*** Opening Working data ***

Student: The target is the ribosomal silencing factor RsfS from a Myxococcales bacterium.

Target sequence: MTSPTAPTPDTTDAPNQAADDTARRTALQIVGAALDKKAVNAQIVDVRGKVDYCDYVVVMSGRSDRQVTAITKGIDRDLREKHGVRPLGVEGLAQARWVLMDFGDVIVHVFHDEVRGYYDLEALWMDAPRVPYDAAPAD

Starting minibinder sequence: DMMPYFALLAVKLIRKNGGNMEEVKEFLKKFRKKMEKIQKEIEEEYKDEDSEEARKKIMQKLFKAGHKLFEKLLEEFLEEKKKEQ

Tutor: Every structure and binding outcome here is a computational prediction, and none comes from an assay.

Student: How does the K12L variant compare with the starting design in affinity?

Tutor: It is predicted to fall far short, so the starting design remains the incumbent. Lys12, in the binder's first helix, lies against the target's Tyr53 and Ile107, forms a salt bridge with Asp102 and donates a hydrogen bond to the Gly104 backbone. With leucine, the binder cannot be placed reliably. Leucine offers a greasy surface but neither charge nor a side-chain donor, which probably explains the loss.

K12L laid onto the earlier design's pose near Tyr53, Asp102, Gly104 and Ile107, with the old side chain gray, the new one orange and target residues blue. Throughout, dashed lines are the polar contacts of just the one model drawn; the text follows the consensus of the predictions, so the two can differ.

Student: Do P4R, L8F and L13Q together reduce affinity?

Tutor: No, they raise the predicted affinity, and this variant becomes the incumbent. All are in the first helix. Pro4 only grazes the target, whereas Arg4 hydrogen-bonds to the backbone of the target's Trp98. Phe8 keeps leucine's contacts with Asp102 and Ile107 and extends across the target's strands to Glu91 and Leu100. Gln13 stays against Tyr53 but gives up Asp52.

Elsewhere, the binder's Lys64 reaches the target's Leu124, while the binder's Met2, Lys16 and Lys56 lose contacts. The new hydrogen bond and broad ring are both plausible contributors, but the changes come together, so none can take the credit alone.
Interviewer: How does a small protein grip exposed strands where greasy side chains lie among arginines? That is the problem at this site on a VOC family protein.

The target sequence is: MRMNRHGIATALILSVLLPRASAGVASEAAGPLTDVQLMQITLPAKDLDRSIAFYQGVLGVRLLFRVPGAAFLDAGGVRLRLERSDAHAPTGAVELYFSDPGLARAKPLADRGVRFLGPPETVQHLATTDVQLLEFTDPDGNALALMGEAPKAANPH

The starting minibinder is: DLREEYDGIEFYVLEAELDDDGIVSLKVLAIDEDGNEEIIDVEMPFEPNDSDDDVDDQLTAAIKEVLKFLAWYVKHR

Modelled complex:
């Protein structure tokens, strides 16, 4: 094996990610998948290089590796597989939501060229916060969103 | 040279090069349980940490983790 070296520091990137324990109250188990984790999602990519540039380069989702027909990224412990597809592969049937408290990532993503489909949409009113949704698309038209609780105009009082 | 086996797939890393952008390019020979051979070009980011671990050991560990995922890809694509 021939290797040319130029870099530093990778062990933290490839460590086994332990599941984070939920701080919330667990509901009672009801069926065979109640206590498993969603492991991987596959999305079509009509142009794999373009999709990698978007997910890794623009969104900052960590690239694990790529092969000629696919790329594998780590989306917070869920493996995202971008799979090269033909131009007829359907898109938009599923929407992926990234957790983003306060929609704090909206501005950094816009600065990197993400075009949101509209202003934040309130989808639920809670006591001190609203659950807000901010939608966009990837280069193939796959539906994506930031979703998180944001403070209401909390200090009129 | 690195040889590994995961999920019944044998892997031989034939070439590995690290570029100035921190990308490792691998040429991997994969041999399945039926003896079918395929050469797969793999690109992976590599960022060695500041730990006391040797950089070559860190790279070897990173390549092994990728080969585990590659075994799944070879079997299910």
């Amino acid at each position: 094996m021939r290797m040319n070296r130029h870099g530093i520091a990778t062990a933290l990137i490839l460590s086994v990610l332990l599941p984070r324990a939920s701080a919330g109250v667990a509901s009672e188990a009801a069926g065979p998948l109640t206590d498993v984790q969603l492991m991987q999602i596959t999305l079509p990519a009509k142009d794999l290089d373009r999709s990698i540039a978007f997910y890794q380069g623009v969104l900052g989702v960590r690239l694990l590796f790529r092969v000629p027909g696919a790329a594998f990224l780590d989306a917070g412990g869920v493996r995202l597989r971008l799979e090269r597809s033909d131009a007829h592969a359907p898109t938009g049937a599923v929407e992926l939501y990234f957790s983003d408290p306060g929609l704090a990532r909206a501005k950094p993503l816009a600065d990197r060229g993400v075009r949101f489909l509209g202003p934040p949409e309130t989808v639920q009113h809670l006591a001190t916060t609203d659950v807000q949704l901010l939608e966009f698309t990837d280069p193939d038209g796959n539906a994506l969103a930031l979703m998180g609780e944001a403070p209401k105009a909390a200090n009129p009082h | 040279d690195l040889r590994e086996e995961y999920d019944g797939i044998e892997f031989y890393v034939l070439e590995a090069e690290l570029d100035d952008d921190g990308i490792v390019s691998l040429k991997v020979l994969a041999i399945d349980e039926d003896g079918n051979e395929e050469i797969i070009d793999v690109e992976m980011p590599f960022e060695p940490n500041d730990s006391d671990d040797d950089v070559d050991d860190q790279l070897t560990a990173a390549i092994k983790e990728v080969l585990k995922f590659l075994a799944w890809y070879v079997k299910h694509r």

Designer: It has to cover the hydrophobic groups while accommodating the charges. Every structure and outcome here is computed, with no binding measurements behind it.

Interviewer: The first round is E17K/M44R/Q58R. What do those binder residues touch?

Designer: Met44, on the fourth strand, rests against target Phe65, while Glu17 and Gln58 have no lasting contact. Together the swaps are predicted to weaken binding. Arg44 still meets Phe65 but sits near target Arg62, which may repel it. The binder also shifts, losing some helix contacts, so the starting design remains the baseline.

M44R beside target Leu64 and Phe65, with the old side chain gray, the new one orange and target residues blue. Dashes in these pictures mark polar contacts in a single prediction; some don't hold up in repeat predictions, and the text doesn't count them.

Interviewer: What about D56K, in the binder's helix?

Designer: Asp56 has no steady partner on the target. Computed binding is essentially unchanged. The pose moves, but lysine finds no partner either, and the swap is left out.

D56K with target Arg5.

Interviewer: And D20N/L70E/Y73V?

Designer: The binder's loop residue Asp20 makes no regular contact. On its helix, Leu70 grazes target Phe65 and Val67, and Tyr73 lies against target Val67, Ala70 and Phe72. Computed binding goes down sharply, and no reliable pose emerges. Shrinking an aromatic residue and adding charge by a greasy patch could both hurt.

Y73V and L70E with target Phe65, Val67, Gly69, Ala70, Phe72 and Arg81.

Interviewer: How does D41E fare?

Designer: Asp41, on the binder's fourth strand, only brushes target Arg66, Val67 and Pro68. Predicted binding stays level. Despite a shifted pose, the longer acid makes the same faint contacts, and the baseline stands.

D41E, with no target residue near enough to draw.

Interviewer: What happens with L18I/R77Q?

*** Closing Working data ***

[Activity]
Set down the data in full, word for word.

[Exercise solution]
Student: The target is the ribosomal silencing factor RsfS from a Myxococcales bacterium.

Target sequence: MTSPTAPTPDTTDAPNQAADDTARRTALQIVGAALDKKAVNAQIVDVRGKVDYCDYVVVMSGRSDRQVTAITKGIDRDLREKHGVRPLGVEGLAQARWVLMDFGDVIVHVFHDEVRGYYDLEALWMDAPRVPYDAAPAD

Starting minibinder sequence: DMMPYFALLAVKLIRKNGGNMEEVKEFLKKFRKKMEKIQKEIEEEYKDEDSEEARKKIMQKLFKAGHKLFEKLLEEFLEEKKKEQ

Tutor: Every structure and binding outcome here is a computational prediction, and none comes from an assay.

Student: How does the K12L variant compare with the starting design in affinity?

Tutor: It is predicted to fall far short, so the starting design remains the incumbent. Lys12, in the binder's first helix, lies against the target's Tyr53 and Ile107, forms a salt bridge with Asp102 and donates a hydrogen bond to the Gly104 backbone. With leucine, the binder cannot be placed reliably. Leucine offers a greasy surface but neither charge nor a side-chain donor, which probably explains the loss.

K12L laid onto the earlier design's pose near Tyr53, Asp102, Gly104 and Ile107, with the old side chain gray, the new one orange and target residues blue. Throughout, dashed lines are the polar contacts of just the one model drawn; the text follows the consensus of the predictions, so the two can differ.

Student: Do P4R, L8F and L13Q together reduce affinity?

Tutor: No, they raise the predicted affinity, and this variant becomes the incumbent. All are in the first helix. Pro4 only grazes the target, whereas Arg4 hydrogen-bonds to the backbone of the target's Trp98. Phe8 keeps leucine's contacts with Asp102 and Ile107 and extends across the target's strands to Glu91 and Leu100. Gln13 stays against Tyr53 but gives up Asp52.

Elsewhere, the binder's Lys64 reaches the target's Leu124, while the binder's Met2, Lys16 and Lys56 lose contacts. The new hydrogen bond and broad ring are both plausible contributors, but the changes come together, so none can take the credit alone.
Interviewer: How does a small protein grip exposed strands where greasy side chains lie among arginines? That is the problem at this site on a VOC family protein.

The target sequence is: MRMNRHGIATALILSVLLPRASAGVASEAAGPLTDVQLMQITLPAKDLDRSIAFYQGVLGVRLLFRVPGAAFLDAGGVRLRLERSDAHAPTGAVELYFSDPGLARAKPLADRGVRFLGPPETVQHLATTDVQLLEFTDPDGNALALMGEAPKAANPH

The starting minibinder is: DLREEYDGIEFYVLEAELDDDGIVSLKVLAIDEDGNEEIIDVEMPFEPNDSDDDVDDQLTAAIKEVLKFLAWYVKHR

Modelled complex:
């Protein structure tokens, strides 16, 4: 094996990610998948290089590796597989939501060229916060969103 | 040279090069349980940490983790 070296520091990137324990109250188990984790999602990519540039380069989702027909990224412990597809592969049937408290990532993503489909949409009113949704698309038209609780105009009082 | 086996797939890393952008390019020979051979070009980011671990050991560990995922890809694509 021939290797040319130029870099530093990778062990933290490839460590086994332990599941984070939920701080919330667990509901009672009801069926065979109640206590498993969603492991991987596959999305079509009509142009794999373009999709990698978007997910890794623009969104900052960590690239694990790529092969000629696919790329594998780590989306917070869920493996995202971008799979090269033909131009007829359907898109938009599923929407992926990234957790983003306060929609704090909206501005950094816009600065990197993400075009949101509209202003934040309130989808639920809670006591001190609203659950807000901010939608966009990837280069193939796959539906994506930031979703998180944001403070209401909390200090009129 | 690195040889590994995961999920019944044998892997031989034939070439590995690290570029100035921190990308490792691998040429991997994969041999399945039926003896079918395929050469797969793999690109992976590599960022060695500041730990006391040797950089070559860190790279070897990173390549092994990728080969585990590659075994799944070879079997299910």
């Amino acid at each position: 094996m021939r290797m040319n070296r130029h870099g530093i520091a990778t062990a933290l990137i490839l460590s086994v990610l332990l599941p984070r324990a939920s701080a919330g109250v667990a509901s009672e188990a009801a069926g065979p998948l109640t206590d498993v984790q969603l492991m991987q999602i596959t999305l079509p990519a009509k142009d794999l290089d373009r999709s990698i540039a978007f997910y890794q380069g623009v969104l900052g989702v960590r690239l694990l590796f790529r092969v000629p027909g696919a790329a594998f990224l780590d989306a917070g412990g869920v493996r995202l597989r971008l799979e090269r597809s033909d131009a007829h592969a359907p898109t938009g049937a599923v929407e992926l939501y990234f957790s983003d408290p306060g929609l704090a990532r909206a501005k950094p993503l816009a600065d990197r060229g993400v075009r949101f489909l509209g202003p934040p949409e309130t989808v639920q009113h809670l006591a001190t916060t609203d659950v807000q949704l901010l939608e966009f698309t990837d280069p193939d038209g796959n539906a994506l969103a930031l979703m998180g609780e944001a403070p209401k105009a909390a200090n009129p009082h | 040279d690195l040889r590994e086996e995961y999920d019944g797939i044998e892997f031989y890393v034939l070439e590995a090069e690290l570029d100035d952008d921190g990308i490792v390019s691998l040429k991997v020979l994969a041999i399945d349980e039926d003896g079918n051979e395929e050469i797969i070009d793999v690109e992976m980011p590599f960022e060695p940490n500041d730990s006391d671990d040797d950089v070559d050991d860190q790279l070897t560990a990173a390549i092994k983790e990728v080969l585990k995922f590659l075994a799944w890809y070879v079997k299910h694509r």

Designer: It has to cover the hydrophobic groups while accommodating the charges. Every structure and outcome here is computed, with no binding measurements behind it.

Interviewer: The first round is E17K/M44R/Q58R. What do those binder residues touch?

Designer: Met44, on the fourth strand, rests against target Phe65, while Glu17 and Gln58 have no lasting contact. Together the swaps are predicted to weaken binding. Arg44 still meets Phe65 but sits near target Arg62, which may repel it. The binder also shifts, losing some helix contacts, so the starting design remains the baseline.

M44R beside target Leu64 and Phe65, with the old side chain gray, the new one orange and target residues blue. Dashes in these pictures mark polar contacts in a single prediction; some don't hold up in repeat predictions, and the text doesn't count them.

Interviewer: What about D56K, in the binder's helix?

Designer: Asp56 has no steady partner on the target. Computed binding is essentially unchanged. The pose moves, but lysine finds no partner either, and the swap is left out.

D56K with target Arg5.

Interviewer: And D20N/L70E/Y73V?

Designer: The binder's loop residue Asp20 makes no regular contact. On its helix, Leu70 grazes target Phe65 and Val67, and Tyr73 lies against target Val67, Ala70 and Phe72. Computed binding goes down sharply, and no reliable pose emerges. Shrinking an aromatic residue and adding charge by a greasy patch could both hurt.

Y73V and L70E with target Phe65, Val67, Gly69, Ala70, Phe72 and Arg81.

Interviewer: How does D41E fare?

Designer: Asp41, on the binder's fourth strand, only brushes target Arg66, Val67 and Pro68. Predicted binding stays level. Despite a shifted pose, the longer acid makes the same faint contacts, and the baseline stands.

D41E, with no target residue near enough to draw.

Interviewer: What happens with L18I/R77Q?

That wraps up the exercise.